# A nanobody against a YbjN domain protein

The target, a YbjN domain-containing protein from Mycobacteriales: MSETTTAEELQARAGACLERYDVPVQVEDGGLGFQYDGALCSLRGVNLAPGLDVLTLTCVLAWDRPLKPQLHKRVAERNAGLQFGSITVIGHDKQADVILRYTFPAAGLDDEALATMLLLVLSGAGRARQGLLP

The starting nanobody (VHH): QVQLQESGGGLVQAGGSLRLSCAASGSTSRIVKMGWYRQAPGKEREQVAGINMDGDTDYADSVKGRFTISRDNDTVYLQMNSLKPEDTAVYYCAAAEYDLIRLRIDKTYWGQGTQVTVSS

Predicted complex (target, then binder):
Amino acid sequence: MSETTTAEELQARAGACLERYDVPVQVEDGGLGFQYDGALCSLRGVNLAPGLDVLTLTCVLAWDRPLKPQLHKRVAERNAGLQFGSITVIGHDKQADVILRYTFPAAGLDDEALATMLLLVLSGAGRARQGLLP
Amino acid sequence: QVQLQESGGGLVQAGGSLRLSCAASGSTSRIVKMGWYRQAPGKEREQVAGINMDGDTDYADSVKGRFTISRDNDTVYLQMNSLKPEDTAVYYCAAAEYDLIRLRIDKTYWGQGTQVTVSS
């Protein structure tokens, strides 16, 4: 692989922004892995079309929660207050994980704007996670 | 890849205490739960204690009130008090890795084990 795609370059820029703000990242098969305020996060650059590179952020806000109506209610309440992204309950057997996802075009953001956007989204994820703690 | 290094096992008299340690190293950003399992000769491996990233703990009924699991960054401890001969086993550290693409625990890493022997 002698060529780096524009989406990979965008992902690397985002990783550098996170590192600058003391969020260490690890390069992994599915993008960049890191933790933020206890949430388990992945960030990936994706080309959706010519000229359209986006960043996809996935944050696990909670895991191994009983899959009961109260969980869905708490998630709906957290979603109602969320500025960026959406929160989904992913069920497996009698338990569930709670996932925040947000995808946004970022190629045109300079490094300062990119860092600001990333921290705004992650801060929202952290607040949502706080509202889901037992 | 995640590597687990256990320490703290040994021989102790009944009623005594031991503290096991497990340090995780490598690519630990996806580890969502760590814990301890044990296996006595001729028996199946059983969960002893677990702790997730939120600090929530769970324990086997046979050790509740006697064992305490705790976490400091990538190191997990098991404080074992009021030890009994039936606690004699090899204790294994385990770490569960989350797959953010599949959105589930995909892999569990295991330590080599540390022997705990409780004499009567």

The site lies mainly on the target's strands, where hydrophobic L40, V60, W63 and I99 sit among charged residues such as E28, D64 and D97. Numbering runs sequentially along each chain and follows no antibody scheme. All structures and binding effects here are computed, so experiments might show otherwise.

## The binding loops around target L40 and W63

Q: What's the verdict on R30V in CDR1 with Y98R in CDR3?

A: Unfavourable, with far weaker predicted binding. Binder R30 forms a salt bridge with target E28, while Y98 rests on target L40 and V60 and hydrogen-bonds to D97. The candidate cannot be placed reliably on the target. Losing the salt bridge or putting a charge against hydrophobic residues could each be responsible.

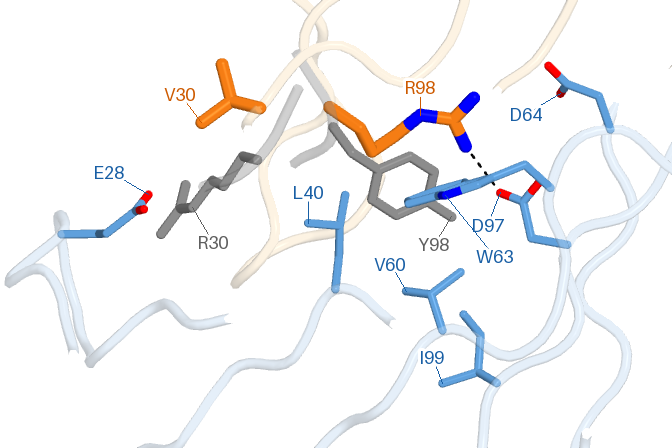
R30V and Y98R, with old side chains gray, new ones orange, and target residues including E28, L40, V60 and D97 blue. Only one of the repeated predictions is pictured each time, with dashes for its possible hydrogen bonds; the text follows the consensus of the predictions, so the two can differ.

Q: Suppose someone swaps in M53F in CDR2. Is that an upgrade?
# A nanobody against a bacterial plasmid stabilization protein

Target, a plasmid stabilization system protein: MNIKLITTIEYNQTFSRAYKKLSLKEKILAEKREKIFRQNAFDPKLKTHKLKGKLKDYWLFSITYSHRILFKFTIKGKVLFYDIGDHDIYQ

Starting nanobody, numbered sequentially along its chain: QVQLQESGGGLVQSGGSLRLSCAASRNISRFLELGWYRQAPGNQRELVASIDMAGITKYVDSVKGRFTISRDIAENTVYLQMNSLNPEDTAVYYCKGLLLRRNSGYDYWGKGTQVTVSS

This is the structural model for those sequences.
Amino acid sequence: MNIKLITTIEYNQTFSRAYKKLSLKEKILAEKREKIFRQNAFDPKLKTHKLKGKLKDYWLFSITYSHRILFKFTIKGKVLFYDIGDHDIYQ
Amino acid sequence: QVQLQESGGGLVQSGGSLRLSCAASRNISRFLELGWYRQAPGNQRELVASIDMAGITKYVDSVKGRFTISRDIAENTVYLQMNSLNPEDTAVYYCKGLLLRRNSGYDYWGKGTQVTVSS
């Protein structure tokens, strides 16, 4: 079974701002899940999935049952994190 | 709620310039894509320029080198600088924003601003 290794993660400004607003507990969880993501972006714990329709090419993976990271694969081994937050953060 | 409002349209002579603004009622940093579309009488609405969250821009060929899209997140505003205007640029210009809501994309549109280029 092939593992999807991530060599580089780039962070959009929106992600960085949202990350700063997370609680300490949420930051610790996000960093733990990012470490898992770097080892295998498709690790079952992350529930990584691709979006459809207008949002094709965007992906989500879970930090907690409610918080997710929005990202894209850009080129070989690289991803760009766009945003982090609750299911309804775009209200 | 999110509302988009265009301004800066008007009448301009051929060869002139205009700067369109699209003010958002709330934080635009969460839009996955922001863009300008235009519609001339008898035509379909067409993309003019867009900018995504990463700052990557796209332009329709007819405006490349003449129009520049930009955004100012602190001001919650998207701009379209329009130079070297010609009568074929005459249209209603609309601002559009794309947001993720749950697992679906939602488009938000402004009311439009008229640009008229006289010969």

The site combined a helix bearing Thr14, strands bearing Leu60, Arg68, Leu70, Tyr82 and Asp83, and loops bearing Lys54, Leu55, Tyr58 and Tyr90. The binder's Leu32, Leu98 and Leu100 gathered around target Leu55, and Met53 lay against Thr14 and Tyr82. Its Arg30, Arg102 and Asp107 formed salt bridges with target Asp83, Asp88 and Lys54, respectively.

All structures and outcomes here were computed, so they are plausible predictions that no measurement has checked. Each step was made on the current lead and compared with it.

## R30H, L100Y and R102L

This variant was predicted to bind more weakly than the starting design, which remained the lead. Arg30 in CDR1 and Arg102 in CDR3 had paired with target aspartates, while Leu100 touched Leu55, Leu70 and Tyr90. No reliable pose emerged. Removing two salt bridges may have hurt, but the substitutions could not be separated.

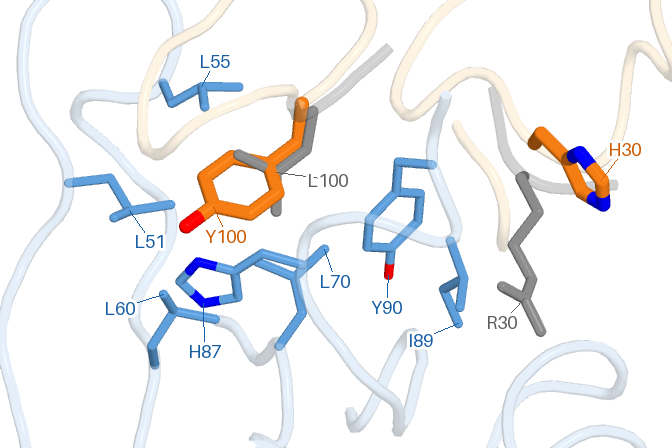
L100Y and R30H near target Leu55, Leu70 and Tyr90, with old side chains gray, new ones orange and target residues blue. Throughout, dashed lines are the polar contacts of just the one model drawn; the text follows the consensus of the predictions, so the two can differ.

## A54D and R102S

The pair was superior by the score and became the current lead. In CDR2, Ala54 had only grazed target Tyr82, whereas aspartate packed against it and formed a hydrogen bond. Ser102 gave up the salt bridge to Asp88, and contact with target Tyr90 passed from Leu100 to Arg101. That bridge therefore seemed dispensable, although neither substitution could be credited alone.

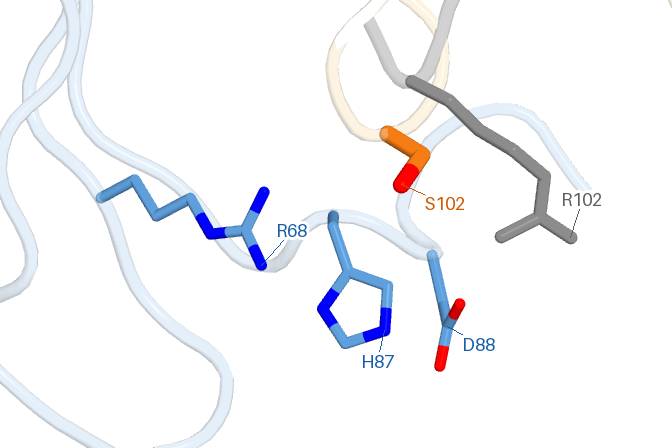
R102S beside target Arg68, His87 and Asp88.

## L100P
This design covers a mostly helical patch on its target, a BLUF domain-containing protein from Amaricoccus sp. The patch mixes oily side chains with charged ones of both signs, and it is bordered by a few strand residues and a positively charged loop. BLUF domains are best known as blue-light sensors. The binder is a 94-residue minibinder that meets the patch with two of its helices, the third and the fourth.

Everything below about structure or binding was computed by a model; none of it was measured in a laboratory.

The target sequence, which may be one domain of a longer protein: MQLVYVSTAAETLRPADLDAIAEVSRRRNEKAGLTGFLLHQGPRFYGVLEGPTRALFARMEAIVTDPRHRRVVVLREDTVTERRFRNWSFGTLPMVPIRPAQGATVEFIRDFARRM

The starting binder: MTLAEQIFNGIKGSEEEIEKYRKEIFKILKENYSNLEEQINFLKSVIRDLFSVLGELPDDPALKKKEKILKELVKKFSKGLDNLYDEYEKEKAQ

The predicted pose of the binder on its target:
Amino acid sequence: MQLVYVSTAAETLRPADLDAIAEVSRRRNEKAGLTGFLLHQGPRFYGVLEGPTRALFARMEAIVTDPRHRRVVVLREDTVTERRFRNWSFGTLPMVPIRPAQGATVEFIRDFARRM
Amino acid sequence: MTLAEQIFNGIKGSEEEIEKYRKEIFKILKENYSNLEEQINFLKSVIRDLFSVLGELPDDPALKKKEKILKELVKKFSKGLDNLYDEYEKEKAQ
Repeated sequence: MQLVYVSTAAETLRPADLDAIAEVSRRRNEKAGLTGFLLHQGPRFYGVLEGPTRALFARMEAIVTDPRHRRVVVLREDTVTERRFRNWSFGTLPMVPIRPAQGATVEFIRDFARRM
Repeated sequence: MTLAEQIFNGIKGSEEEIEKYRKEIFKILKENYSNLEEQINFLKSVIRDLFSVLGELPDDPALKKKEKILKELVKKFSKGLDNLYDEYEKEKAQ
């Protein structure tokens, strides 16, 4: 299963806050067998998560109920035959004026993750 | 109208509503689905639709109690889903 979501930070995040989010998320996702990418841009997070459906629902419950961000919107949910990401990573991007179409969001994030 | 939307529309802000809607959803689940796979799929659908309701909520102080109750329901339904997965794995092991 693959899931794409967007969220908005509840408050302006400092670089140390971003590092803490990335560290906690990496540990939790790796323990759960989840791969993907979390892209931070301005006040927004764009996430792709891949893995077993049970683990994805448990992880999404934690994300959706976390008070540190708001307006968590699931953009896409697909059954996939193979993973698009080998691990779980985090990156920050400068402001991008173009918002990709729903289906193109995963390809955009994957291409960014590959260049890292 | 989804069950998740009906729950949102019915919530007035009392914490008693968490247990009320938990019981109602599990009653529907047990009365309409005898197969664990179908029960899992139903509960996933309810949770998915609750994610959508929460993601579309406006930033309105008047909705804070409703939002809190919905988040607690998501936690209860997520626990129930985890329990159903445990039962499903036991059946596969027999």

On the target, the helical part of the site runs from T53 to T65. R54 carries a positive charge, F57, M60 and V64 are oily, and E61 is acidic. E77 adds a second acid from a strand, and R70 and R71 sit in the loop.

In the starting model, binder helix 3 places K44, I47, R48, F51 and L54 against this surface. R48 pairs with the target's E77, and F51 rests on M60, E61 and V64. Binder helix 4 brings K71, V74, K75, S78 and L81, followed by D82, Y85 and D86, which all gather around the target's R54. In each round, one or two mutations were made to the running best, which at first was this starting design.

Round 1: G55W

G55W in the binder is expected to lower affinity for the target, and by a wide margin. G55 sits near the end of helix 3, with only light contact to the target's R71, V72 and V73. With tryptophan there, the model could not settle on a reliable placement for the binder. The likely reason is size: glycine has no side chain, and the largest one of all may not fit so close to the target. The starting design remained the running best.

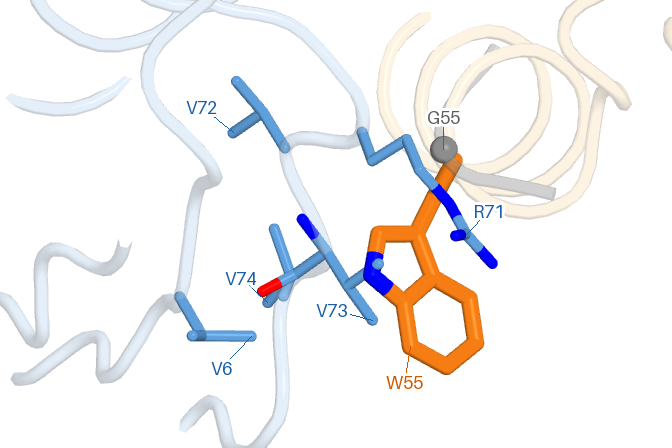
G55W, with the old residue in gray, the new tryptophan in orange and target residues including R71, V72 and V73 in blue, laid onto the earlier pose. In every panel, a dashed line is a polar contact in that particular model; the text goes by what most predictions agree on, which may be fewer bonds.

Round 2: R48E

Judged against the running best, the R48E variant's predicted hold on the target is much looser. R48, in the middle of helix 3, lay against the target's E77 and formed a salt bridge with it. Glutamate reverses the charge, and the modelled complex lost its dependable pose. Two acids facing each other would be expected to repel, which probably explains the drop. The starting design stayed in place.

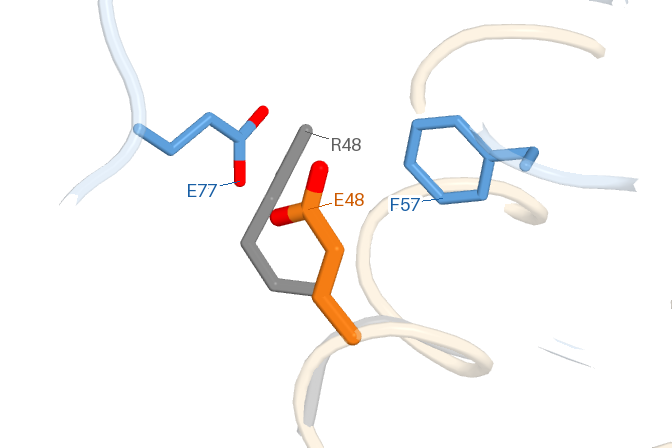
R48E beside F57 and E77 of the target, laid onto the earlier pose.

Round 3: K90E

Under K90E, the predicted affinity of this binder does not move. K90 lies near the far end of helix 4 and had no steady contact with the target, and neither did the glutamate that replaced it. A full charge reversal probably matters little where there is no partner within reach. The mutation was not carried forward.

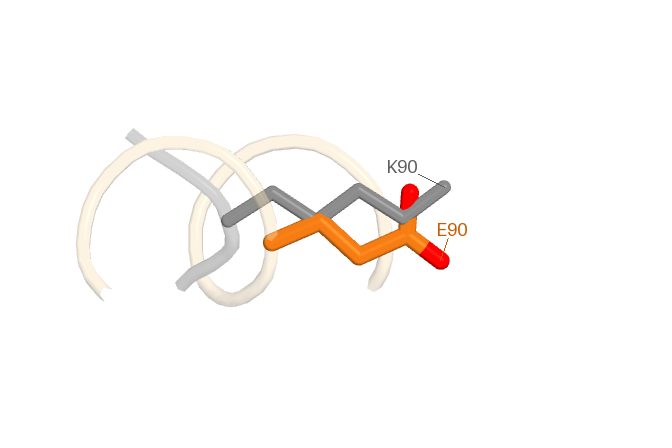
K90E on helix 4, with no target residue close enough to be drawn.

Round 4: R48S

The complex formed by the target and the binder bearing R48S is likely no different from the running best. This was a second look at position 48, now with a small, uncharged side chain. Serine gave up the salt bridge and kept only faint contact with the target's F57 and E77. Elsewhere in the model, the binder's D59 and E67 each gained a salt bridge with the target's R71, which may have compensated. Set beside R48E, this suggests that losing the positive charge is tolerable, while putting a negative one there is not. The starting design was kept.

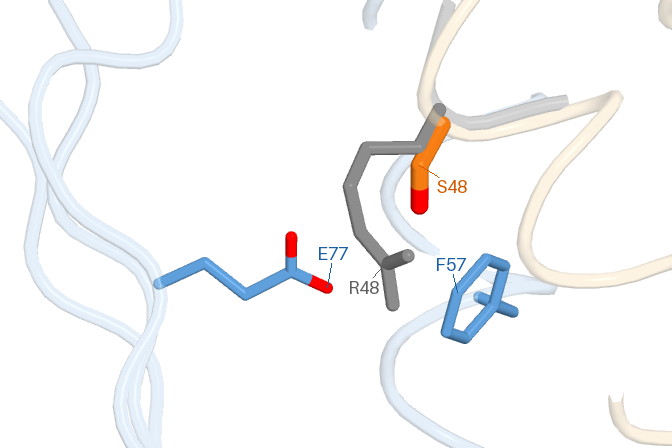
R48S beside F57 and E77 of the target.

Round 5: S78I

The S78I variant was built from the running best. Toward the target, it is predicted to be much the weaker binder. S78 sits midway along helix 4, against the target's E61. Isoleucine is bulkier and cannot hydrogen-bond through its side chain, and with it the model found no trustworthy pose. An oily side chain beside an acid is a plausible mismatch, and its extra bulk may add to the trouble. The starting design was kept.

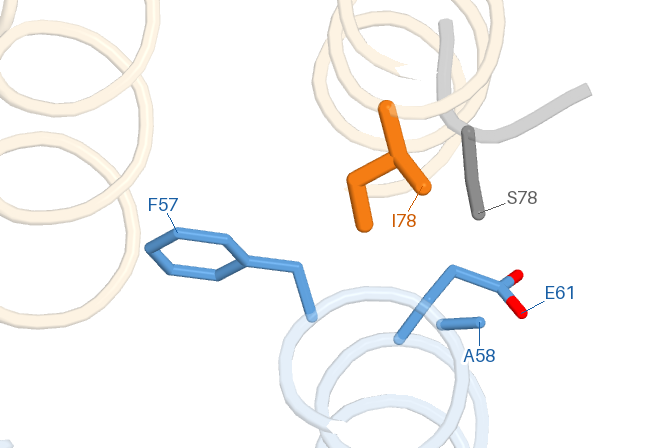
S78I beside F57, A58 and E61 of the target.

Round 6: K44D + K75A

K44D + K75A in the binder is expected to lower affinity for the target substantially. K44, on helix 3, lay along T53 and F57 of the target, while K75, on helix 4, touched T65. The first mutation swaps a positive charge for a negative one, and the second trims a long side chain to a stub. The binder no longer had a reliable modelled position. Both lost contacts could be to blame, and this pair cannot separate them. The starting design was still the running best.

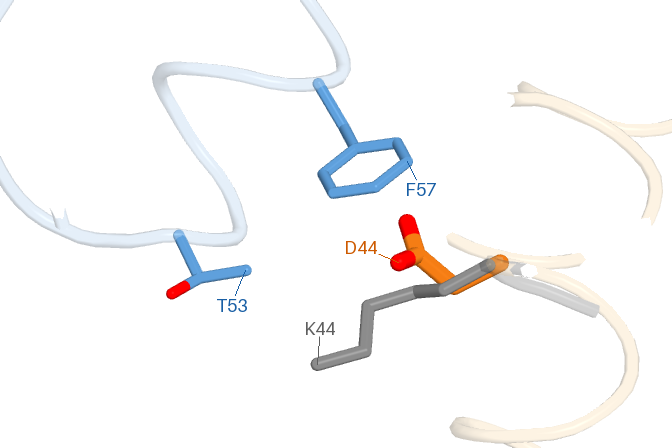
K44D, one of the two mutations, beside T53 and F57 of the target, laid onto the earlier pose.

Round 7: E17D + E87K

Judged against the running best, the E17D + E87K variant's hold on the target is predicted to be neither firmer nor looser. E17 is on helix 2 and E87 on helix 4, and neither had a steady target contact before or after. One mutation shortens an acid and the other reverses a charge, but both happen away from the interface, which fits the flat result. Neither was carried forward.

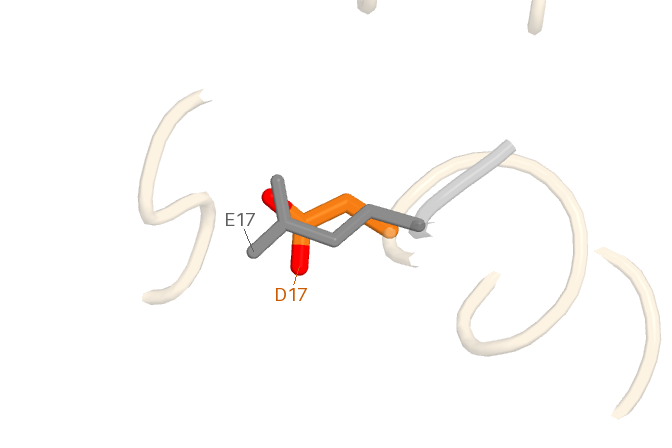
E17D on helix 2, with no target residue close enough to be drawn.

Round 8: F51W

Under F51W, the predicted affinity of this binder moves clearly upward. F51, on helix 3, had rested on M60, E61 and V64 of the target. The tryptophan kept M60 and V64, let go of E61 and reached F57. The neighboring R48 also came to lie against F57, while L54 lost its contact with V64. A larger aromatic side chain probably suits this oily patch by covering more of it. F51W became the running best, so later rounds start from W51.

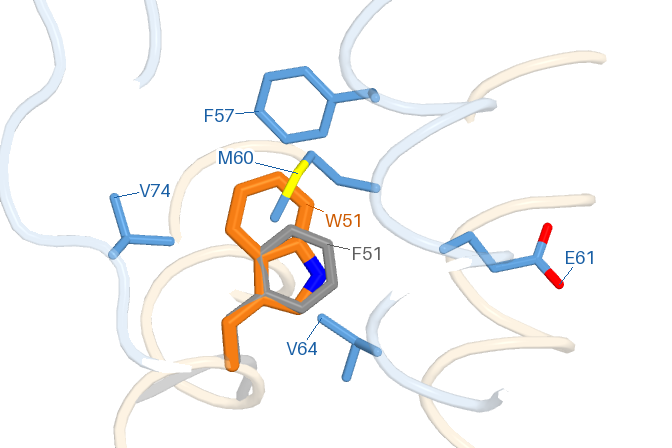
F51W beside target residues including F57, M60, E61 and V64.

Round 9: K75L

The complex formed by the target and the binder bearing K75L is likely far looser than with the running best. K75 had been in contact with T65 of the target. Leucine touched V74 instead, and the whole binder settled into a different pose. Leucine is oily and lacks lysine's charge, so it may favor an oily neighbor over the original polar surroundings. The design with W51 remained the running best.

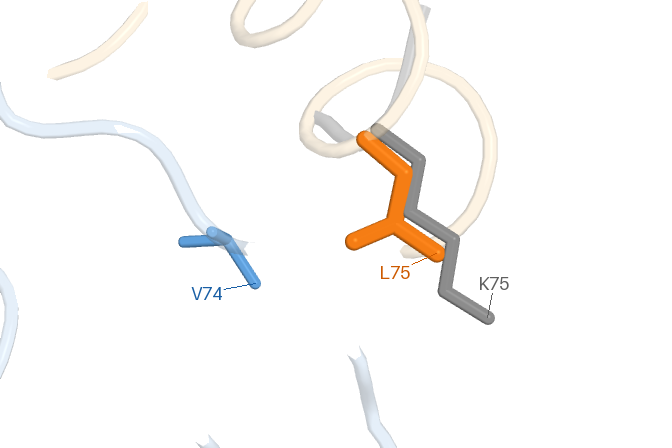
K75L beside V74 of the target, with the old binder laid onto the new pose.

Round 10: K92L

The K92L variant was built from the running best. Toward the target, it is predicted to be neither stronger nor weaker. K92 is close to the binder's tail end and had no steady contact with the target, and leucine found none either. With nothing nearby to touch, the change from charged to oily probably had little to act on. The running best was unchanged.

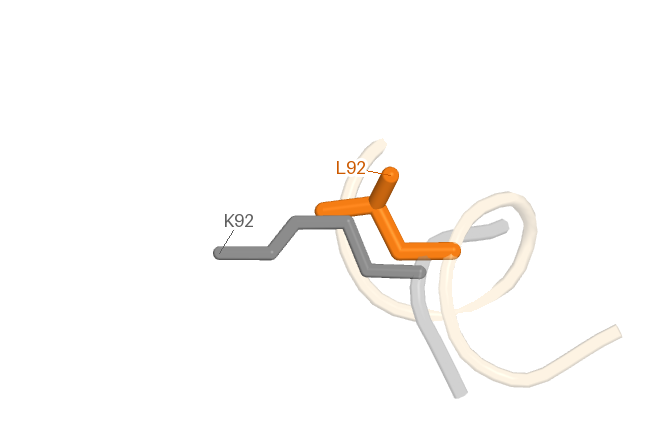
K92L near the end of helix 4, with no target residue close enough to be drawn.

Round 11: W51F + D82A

Task:
Tell how many lines in the records above carry the word "became". Only the number should appear in the reply.

Task answer:
2